Records contained in a dataset:
=-=-=-=-=
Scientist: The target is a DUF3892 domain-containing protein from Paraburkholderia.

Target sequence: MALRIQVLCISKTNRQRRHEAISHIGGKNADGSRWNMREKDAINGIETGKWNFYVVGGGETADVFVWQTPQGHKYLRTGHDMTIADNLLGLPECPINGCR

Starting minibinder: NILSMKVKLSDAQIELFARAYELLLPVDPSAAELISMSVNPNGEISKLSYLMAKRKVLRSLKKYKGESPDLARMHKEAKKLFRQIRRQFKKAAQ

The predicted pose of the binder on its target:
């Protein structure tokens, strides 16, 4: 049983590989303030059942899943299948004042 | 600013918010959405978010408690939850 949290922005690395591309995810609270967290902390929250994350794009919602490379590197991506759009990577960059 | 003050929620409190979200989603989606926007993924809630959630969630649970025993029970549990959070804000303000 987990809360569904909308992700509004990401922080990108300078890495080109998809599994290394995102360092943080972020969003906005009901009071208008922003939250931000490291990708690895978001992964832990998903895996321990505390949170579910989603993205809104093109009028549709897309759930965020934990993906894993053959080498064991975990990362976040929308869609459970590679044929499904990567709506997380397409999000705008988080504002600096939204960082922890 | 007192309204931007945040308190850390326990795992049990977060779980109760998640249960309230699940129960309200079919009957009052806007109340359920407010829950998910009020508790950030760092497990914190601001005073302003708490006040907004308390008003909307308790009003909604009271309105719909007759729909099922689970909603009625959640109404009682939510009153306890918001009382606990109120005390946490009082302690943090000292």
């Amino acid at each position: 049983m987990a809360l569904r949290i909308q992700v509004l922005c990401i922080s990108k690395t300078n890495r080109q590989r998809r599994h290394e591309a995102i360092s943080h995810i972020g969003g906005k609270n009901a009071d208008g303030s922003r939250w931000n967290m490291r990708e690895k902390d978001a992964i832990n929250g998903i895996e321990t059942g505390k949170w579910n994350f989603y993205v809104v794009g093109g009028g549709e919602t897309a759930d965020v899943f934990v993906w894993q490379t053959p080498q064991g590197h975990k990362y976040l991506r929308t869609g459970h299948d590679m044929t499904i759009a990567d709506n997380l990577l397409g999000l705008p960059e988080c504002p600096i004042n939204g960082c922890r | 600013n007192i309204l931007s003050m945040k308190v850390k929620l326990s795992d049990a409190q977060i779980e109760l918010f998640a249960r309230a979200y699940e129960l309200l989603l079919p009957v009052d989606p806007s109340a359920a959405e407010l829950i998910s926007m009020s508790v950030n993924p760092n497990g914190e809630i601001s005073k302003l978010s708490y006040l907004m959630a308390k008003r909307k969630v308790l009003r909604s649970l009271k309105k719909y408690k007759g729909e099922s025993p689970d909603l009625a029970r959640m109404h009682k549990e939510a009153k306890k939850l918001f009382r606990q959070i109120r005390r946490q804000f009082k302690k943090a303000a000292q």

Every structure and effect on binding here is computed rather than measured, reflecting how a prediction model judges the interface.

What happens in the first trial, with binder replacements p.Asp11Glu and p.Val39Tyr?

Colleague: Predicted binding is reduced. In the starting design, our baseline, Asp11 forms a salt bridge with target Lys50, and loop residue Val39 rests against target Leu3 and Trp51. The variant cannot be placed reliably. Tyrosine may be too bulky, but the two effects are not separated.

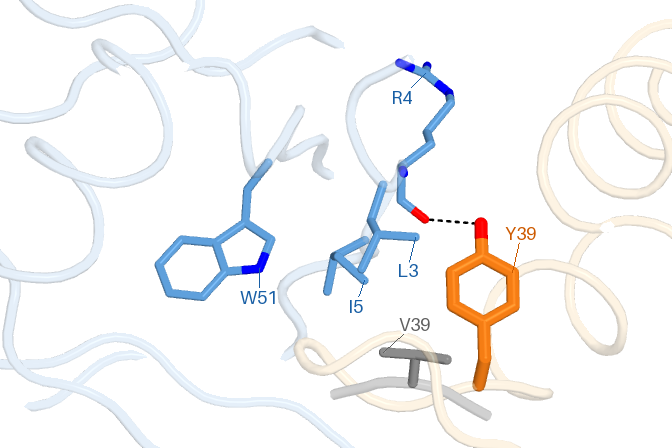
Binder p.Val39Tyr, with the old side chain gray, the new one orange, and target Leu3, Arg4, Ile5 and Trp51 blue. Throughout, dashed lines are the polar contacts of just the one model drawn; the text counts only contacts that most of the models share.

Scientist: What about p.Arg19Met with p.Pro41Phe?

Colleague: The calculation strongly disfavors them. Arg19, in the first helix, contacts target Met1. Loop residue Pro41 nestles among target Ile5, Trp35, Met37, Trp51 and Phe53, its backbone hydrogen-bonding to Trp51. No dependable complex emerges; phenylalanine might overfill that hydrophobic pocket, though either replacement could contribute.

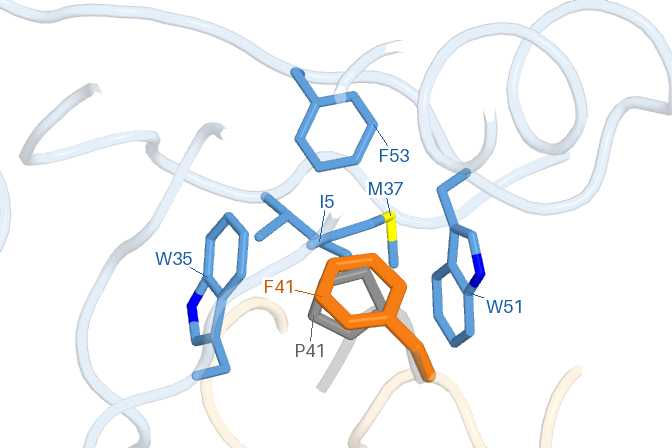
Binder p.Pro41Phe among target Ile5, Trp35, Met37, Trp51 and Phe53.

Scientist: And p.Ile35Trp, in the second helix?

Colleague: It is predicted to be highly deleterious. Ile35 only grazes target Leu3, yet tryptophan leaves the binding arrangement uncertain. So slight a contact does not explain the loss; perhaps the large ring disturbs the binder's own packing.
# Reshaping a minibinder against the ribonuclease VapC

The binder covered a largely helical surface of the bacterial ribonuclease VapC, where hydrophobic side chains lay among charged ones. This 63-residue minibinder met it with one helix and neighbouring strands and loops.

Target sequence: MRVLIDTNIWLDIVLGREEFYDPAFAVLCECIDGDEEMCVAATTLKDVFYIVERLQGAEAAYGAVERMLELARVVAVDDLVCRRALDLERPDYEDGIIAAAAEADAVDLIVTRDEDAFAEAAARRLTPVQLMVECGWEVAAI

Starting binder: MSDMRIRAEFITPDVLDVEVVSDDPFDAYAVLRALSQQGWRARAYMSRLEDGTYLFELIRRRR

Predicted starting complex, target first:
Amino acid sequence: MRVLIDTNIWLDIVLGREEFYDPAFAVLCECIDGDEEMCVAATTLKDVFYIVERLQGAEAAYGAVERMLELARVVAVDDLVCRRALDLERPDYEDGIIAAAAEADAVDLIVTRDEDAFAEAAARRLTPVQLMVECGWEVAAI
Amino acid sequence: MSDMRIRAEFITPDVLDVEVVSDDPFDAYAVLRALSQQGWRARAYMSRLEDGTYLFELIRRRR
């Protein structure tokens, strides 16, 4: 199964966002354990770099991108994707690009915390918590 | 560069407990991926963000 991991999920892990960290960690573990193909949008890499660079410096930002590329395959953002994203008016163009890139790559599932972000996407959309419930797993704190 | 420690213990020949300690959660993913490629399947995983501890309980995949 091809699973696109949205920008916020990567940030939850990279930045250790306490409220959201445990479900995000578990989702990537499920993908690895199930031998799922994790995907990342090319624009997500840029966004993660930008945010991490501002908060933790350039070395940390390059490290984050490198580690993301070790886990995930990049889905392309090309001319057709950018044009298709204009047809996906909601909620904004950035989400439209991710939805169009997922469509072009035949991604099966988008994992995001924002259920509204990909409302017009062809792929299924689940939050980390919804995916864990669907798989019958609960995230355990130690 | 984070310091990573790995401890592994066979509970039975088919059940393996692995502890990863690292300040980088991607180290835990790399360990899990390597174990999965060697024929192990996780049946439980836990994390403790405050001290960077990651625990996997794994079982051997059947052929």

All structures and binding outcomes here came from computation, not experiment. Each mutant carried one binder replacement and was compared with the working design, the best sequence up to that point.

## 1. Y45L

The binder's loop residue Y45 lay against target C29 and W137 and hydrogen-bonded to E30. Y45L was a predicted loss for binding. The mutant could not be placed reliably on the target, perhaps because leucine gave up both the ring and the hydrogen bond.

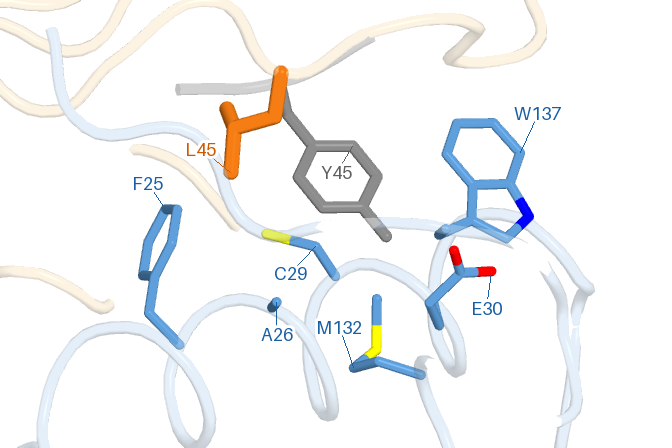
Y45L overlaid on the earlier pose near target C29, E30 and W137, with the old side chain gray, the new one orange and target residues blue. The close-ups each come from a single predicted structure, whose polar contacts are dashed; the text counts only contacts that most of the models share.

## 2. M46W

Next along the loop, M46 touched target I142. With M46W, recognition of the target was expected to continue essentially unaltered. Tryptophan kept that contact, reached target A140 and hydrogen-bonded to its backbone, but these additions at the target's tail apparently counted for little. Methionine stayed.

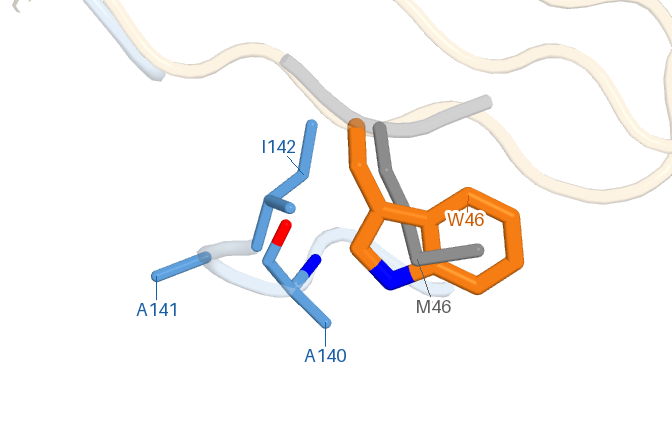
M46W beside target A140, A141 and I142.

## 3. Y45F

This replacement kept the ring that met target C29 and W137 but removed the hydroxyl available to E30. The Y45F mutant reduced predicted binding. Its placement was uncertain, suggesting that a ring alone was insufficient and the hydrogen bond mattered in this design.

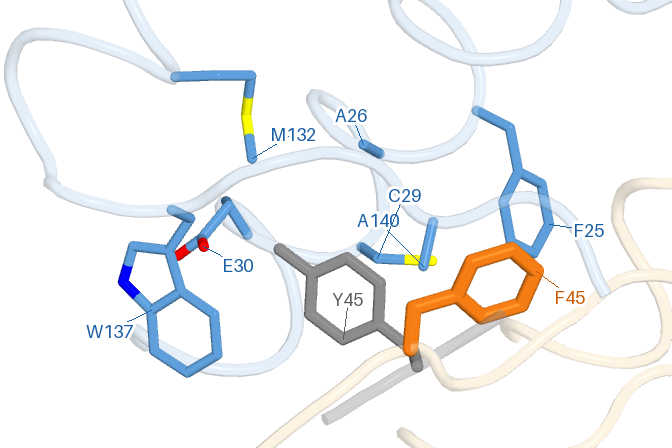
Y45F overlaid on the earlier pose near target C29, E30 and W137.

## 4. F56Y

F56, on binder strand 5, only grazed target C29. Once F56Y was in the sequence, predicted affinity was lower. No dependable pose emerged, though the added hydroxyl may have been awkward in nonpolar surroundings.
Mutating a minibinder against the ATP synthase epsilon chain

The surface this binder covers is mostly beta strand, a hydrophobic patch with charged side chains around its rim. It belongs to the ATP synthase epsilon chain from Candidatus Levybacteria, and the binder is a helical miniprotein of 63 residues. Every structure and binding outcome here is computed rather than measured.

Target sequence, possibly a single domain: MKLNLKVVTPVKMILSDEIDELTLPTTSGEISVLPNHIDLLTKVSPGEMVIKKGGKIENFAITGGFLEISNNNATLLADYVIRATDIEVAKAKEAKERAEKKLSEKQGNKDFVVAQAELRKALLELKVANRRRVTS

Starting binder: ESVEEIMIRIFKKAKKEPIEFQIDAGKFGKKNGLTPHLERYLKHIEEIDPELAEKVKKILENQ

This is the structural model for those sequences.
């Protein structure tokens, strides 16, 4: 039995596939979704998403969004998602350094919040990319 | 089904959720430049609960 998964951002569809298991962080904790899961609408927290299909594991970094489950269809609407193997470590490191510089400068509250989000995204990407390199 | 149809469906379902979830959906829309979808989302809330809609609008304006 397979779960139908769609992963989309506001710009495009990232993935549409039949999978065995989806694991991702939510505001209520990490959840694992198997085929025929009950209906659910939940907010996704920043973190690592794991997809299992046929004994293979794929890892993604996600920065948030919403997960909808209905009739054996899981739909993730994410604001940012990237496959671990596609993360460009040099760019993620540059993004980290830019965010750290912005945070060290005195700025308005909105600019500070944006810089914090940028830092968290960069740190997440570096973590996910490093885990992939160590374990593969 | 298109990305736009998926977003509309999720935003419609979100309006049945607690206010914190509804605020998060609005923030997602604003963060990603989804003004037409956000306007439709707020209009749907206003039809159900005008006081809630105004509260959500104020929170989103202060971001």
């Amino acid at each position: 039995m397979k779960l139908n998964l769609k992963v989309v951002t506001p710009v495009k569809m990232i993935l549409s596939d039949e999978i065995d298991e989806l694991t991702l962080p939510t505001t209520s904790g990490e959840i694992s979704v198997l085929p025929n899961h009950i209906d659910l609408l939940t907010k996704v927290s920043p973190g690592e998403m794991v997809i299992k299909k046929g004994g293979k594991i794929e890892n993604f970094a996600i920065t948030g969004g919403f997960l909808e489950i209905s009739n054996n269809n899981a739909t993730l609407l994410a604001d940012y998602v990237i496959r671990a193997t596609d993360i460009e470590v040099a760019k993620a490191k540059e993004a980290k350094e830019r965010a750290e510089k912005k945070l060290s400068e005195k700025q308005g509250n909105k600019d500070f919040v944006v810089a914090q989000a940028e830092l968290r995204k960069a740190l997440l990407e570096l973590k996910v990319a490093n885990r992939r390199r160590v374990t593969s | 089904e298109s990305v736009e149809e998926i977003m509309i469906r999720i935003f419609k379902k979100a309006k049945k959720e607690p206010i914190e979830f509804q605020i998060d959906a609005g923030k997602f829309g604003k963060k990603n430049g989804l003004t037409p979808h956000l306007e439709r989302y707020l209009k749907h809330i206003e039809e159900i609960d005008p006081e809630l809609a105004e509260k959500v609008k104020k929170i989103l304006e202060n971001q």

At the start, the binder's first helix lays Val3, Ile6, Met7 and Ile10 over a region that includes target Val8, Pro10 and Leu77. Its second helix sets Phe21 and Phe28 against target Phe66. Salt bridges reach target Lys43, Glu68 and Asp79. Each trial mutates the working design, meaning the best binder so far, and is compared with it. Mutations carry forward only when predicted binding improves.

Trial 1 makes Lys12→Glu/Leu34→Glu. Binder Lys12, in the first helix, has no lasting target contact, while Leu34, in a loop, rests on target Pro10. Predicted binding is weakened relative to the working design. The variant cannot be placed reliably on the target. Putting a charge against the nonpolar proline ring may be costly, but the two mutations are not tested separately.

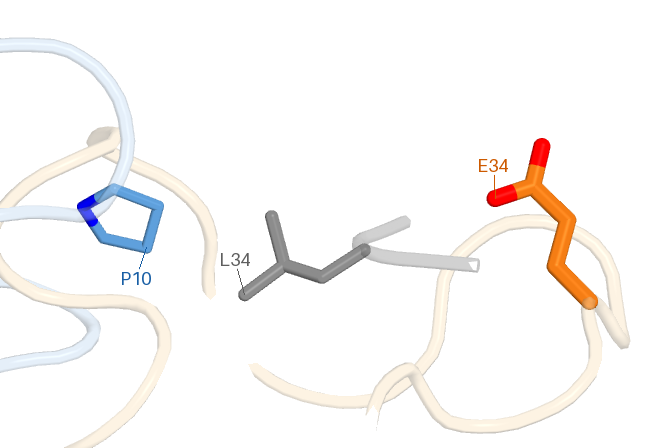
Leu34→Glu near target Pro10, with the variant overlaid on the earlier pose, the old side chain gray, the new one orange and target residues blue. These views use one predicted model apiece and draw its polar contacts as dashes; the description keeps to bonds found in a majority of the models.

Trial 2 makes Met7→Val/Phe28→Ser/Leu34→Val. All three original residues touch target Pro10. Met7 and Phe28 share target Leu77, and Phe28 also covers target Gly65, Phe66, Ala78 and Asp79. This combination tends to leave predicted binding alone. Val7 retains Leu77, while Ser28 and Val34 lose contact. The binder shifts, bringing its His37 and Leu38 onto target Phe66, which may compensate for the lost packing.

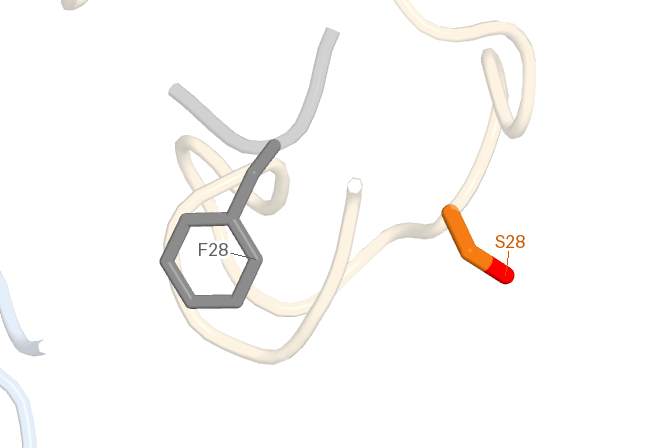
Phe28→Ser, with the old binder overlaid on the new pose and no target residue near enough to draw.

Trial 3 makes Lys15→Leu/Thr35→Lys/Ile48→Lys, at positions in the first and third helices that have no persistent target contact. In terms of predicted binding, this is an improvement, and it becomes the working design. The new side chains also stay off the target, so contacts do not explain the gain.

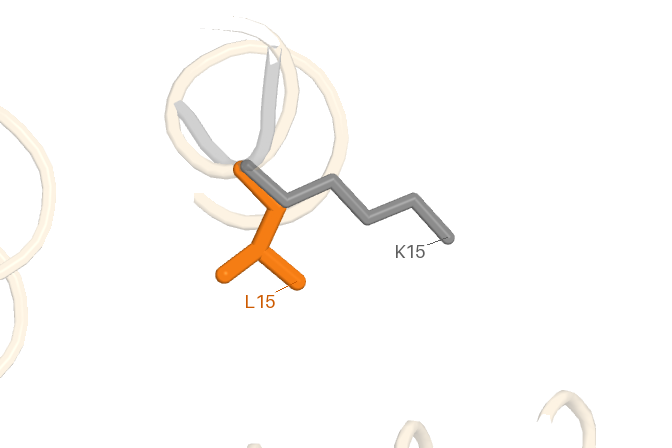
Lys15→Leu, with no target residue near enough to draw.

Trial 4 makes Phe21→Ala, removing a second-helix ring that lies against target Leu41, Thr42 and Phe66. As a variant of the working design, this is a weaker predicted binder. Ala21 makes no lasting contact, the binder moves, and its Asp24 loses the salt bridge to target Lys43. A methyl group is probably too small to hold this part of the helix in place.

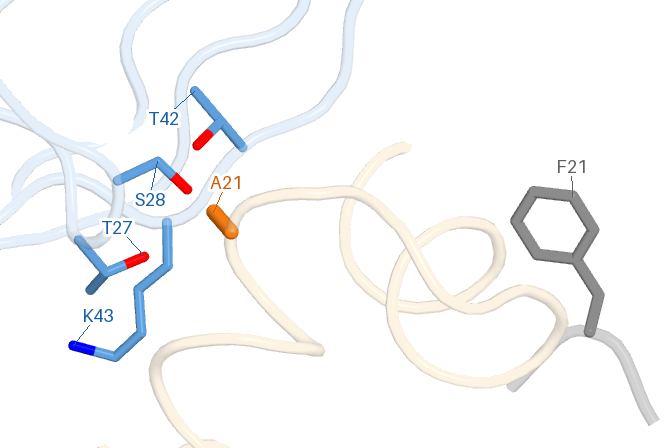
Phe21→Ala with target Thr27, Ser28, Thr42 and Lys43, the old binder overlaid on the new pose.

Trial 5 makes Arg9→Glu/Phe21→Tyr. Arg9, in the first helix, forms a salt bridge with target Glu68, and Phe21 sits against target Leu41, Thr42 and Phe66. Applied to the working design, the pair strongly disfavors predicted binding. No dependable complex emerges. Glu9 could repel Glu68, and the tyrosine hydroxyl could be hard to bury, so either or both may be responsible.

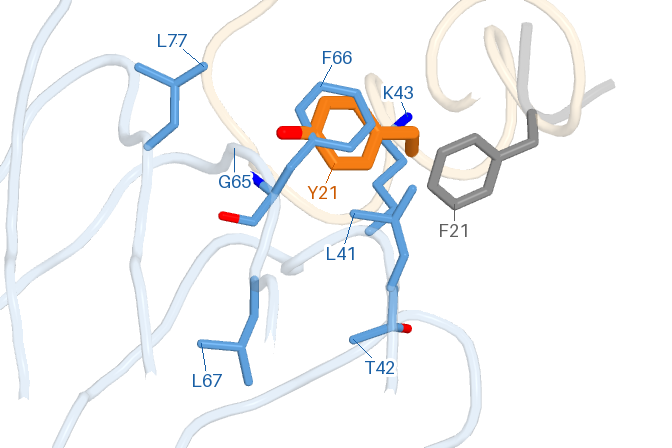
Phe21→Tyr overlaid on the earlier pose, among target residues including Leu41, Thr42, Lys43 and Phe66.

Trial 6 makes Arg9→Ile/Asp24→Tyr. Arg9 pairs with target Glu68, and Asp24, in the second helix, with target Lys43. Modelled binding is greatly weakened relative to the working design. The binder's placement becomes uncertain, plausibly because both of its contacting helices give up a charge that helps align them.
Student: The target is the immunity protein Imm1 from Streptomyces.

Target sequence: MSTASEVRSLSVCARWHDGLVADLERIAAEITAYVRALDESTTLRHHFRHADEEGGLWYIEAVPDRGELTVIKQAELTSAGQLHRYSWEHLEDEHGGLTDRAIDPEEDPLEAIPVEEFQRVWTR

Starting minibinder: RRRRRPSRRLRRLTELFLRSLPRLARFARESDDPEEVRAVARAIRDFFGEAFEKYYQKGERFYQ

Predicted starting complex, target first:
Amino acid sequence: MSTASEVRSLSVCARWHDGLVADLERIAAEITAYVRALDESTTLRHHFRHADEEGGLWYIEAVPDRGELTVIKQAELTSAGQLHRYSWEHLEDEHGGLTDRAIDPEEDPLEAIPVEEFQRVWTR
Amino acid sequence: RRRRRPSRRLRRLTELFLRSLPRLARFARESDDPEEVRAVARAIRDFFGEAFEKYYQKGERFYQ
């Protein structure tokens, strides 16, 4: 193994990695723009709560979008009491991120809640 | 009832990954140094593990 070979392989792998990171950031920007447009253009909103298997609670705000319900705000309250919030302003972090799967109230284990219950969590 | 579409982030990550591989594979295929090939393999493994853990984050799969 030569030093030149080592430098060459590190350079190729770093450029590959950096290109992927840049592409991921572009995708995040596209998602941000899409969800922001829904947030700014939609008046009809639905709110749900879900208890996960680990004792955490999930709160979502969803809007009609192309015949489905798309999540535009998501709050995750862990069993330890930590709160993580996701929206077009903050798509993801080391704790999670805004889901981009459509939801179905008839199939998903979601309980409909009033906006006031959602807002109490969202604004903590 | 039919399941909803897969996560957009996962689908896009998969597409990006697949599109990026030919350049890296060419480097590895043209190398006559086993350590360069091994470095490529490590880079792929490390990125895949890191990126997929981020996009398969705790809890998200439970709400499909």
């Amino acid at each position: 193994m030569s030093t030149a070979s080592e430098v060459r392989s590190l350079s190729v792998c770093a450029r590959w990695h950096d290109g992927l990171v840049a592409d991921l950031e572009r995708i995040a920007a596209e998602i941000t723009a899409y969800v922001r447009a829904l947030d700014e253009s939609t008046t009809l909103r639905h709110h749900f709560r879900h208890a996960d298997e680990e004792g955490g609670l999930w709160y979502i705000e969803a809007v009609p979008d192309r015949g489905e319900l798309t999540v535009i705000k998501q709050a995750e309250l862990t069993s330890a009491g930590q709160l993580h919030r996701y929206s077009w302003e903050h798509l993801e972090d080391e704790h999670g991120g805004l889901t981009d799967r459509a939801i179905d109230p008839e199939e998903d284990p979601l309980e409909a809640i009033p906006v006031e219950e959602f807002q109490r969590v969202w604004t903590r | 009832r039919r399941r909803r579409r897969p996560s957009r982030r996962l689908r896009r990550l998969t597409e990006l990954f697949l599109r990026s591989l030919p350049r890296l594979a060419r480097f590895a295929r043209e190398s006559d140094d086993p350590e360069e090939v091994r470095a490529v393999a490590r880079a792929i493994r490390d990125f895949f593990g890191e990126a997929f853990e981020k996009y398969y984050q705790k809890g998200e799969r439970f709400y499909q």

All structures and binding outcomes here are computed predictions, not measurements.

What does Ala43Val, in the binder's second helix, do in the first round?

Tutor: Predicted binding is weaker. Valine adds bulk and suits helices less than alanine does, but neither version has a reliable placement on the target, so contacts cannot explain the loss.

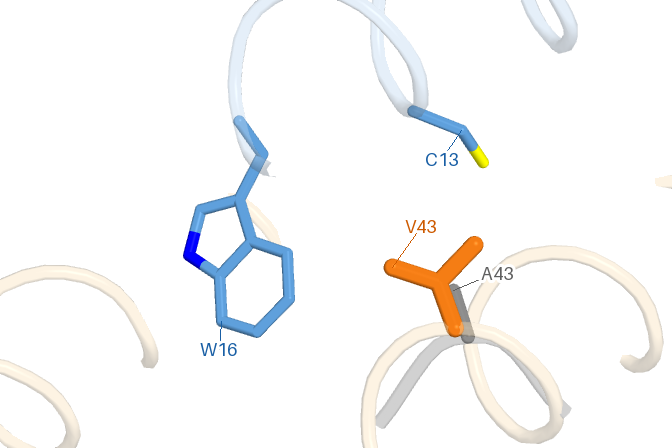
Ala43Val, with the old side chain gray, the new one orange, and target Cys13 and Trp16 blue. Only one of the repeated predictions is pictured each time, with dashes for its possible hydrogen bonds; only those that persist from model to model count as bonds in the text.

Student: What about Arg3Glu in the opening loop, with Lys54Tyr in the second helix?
=-=-=-=-=
Your instructions: Check all the records above and select each line where the string "those" is found.

Your response:
This is the structural model for those sequences.
Ala43Val, with the old side chain gray, the new one orange, and target Cys13 and Trp16 blue. Only one of the repeated predictions is pictured each time, with dashes for its possible hydrogen bonds; only those that persist from model to model count as bonds in the text.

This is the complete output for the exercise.